### Recorded data

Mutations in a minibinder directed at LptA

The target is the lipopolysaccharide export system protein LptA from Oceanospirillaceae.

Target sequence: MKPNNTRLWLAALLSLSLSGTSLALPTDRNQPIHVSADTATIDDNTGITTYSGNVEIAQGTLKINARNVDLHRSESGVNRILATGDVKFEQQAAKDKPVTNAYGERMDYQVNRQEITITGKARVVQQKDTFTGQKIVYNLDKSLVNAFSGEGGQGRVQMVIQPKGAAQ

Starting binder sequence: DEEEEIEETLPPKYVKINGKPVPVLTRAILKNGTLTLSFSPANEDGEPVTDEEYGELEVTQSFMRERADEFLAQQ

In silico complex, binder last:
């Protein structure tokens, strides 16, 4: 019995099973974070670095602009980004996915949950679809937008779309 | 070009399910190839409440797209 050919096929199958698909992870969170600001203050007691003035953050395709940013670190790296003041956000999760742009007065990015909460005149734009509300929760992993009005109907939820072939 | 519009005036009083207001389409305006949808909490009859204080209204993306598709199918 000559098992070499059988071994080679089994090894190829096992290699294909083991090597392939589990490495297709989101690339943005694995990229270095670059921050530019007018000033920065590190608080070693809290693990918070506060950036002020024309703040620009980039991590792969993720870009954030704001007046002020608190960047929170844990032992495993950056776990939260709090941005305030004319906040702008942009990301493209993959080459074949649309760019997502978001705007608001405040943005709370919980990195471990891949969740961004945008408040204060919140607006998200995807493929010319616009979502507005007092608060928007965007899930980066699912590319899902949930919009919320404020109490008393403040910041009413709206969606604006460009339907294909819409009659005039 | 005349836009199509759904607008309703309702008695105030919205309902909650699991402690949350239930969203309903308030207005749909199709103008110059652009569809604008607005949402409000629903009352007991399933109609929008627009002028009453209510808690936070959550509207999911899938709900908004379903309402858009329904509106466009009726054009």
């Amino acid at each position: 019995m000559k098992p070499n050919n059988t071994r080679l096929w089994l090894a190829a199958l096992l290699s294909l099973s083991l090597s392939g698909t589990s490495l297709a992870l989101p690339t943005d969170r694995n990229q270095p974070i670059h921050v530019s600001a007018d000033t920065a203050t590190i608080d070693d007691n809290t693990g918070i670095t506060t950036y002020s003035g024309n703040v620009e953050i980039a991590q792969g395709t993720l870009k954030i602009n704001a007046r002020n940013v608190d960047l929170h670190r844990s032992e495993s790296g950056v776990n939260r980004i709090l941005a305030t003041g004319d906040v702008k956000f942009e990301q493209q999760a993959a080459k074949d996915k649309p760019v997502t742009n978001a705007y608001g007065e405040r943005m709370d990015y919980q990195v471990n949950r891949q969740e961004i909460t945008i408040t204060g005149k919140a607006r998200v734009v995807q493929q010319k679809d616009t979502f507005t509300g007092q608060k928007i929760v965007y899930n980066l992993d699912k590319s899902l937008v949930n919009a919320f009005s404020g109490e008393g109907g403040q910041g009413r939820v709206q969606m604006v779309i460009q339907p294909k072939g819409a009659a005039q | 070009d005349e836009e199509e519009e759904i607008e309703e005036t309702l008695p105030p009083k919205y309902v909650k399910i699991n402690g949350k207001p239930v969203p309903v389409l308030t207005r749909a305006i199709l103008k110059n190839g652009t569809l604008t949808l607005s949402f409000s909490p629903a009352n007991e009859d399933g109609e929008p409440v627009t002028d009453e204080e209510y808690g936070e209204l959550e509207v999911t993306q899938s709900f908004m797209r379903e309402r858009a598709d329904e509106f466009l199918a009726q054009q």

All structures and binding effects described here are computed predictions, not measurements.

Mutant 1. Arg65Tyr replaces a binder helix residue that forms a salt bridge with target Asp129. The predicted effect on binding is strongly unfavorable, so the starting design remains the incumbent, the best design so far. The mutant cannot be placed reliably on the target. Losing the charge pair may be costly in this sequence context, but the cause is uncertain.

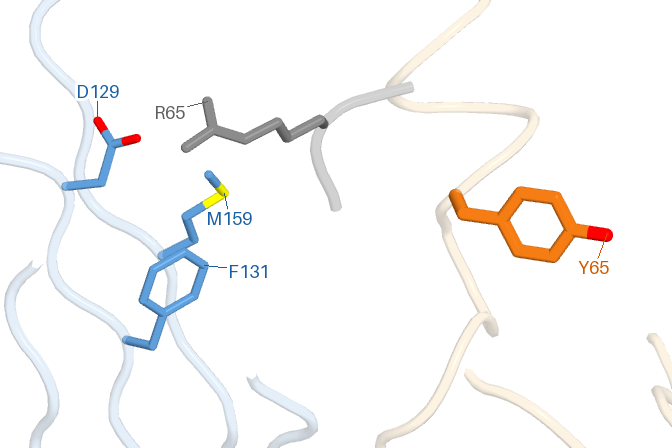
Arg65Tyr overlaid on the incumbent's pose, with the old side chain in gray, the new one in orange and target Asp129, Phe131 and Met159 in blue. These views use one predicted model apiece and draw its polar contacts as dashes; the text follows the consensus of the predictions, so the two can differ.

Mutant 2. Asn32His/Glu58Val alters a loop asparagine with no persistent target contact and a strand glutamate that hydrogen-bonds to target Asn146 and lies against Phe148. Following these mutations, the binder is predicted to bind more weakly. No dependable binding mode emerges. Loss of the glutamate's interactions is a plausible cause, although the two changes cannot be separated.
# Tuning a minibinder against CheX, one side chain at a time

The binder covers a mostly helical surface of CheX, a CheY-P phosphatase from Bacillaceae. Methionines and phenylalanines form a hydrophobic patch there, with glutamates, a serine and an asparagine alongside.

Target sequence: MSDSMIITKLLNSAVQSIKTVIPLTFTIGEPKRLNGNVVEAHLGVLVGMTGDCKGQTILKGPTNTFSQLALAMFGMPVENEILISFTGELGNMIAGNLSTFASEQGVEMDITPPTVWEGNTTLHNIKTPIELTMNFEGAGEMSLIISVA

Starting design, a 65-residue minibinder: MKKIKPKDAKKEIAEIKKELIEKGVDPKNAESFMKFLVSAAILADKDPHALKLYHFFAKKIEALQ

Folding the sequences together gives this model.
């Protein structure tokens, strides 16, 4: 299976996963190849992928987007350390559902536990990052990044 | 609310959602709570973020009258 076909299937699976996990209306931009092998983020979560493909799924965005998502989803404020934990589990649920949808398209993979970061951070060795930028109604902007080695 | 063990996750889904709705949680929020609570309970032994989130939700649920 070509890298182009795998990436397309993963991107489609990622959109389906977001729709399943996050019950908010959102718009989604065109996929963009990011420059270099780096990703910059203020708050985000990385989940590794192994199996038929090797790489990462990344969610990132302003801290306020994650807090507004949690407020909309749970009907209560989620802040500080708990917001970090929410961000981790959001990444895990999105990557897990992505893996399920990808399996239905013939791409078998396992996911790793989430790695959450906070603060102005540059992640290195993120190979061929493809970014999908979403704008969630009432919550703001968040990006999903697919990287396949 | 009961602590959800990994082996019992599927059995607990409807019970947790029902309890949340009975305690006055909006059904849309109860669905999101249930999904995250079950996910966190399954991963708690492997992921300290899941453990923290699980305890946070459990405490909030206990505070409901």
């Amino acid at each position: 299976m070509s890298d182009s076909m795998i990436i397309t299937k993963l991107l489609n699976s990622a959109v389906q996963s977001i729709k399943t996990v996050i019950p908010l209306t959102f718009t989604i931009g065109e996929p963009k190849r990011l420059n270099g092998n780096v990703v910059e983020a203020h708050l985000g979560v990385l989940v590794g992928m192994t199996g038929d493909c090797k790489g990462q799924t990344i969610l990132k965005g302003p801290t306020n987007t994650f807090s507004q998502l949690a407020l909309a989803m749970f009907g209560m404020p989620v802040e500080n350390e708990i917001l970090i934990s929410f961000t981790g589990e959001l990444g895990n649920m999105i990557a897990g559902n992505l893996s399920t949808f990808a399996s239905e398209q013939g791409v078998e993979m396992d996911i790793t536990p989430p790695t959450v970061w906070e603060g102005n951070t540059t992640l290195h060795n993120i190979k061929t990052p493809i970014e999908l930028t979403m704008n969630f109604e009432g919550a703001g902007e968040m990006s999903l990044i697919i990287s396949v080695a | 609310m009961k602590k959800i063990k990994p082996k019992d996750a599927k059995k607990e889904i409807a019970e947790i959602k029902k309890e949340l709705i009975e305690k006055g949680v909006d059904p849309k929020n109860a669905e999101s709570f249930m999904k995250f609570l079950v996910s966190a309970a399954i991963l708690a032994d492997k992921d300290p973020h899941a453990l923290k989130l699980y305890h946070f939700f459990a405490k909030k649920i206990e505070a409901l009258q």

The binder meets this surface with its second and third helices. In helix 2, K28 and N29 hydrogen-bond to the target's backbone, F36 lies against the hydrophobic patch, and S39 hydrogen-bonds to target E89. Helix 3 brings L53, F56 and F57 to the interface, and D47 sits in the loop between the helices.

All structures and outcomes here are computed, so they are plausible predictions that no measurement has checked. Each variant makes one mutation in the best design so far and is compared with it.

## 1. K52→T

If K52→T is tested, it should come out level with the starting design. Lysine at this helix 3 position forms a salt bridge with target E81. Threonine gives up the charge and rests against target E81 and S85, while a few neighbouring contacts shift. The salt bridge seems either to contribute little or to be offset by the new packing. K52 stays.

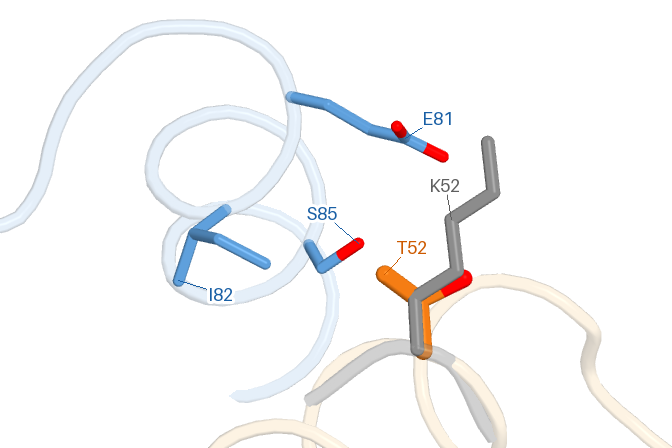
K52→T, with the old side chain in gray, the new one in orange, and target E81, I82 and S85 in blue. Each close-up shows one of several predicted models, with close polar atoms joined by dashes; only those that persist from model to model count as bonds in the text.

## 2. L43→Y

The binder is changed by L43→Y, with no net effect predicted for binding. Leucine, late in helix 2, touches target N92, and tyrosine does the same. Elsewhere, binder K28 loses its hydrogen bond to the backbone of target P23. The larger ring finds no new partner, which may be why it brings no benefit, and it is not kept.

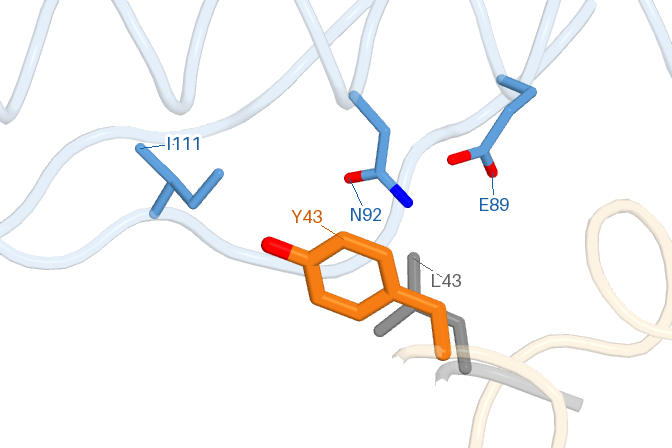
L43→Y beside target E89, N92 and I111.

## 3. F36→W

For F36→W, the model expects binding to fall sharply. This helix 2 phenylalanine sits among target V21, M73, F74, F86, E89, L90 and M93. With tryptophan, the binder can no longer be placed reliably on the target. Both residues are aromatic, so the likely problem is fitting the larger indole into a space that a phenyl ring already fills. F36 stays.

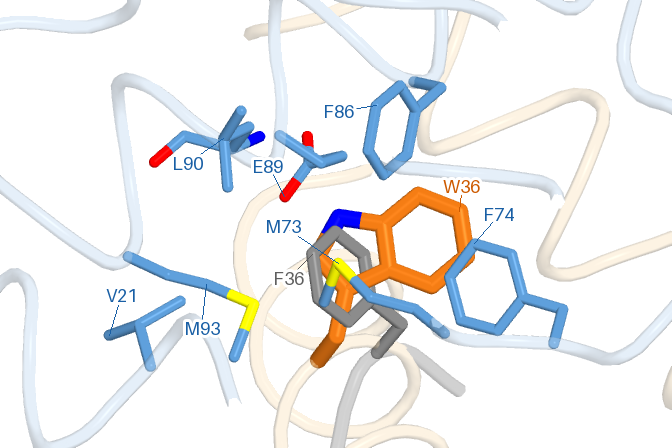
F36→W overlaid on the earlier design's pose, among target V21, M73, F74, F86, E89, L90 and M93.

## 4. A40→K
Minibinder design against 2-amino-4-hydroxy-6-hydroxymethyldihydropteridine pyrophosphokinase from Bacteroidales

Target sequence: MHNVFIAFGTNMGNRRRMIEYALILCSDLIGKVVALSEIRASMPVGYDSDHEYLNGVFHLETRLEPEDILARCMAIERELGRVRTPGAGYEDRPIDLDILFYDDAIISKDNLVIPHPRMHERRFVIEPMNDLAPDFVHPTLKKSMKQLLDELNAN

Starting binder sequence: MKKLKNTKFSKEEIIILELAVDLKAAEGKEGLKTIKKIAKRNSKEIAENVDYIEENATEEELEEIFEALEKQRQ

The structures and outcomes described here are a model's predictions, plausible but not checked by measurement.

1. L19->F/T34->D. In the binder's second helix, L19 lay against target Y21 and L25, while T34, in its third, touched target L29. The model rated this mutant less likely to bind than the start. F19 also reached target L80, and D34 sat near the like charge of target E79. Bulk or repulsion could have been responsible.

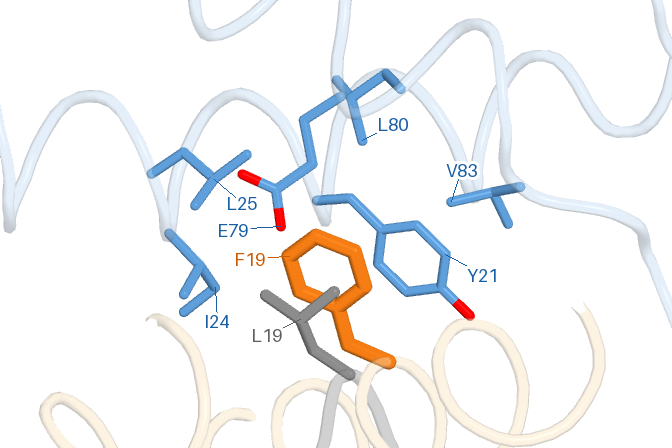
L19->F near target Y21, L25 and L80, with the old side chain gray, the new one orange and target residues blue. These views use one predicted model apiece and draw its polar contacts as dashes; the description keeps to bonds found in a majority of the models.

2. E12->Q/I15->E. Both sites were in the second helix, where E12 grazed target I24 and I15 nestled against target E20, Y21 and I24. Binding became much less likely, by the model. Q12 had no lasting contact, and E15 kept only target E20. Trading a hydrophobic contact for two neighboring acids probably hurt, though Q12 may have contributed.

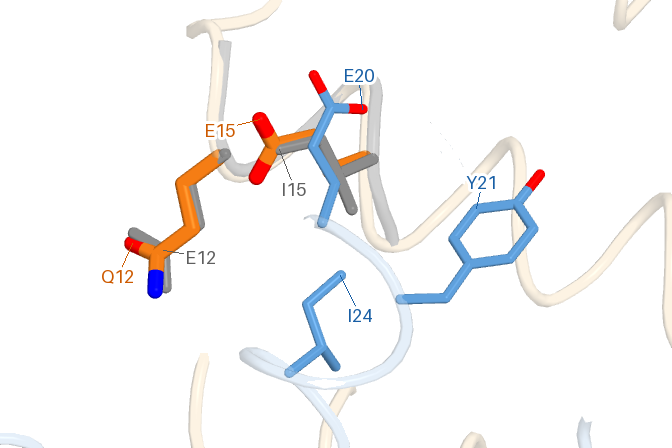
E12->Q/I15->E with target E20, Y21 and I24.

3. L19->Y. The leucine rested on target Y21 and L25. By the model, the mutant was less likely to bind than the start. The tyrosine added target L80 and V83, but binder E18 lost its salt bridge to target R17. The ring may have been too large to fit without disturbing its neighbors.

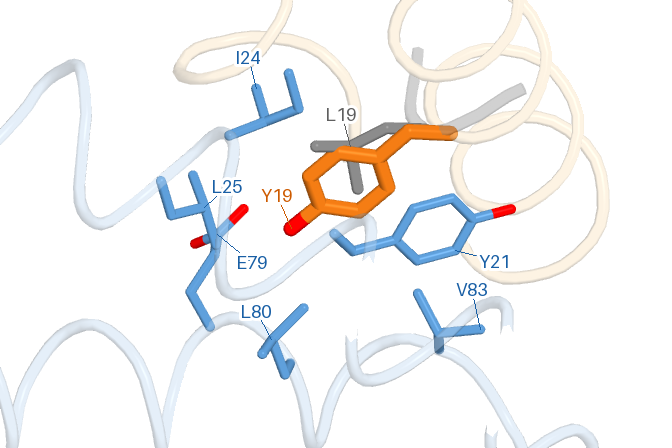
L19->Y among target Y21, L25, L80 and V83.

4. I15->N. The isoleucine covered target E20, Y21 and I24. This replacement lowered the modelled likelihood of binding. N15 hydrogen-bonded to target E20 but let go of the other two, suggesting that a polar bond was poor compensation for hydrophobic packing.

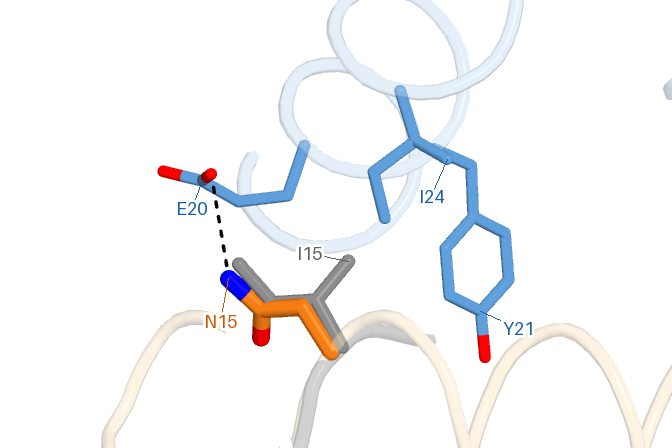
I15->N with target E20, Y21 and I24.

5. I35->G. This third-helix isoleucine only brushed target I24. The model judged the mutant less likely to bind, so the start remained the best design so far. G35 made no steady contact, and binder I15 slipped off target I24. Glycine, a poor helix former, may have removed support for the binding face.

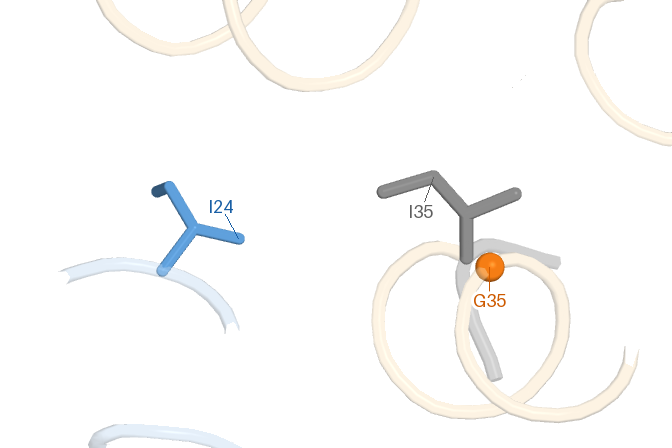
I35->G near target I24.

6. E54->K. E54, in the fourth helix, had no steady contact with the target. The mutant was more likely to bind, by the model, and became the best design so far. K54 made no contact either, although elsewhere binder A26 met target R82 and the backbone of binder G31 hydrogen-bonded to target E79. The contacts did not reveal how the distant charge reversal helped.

### Your objective
Please copy each line of the records above that holds the word "isoleucine".

### Output below
4. I15->N. The isoleucine covered target E20, Y21 and I24. This replacement lowered the modelled likelihood of binding. N15 hydrogen-bonded to target E20 but let go of the other two, suggesting that a polar bond was poor compensation for hydrophobic packing.
5. I35->G. This third-helix isoleucine only brushed target I24. The model judged the mutant less likely to bind, so the start remained the best design so far. G35 made no steady contact, and binder I15 slipped off target I24. Glycine, a poor helix former, may have removed support for the binding face.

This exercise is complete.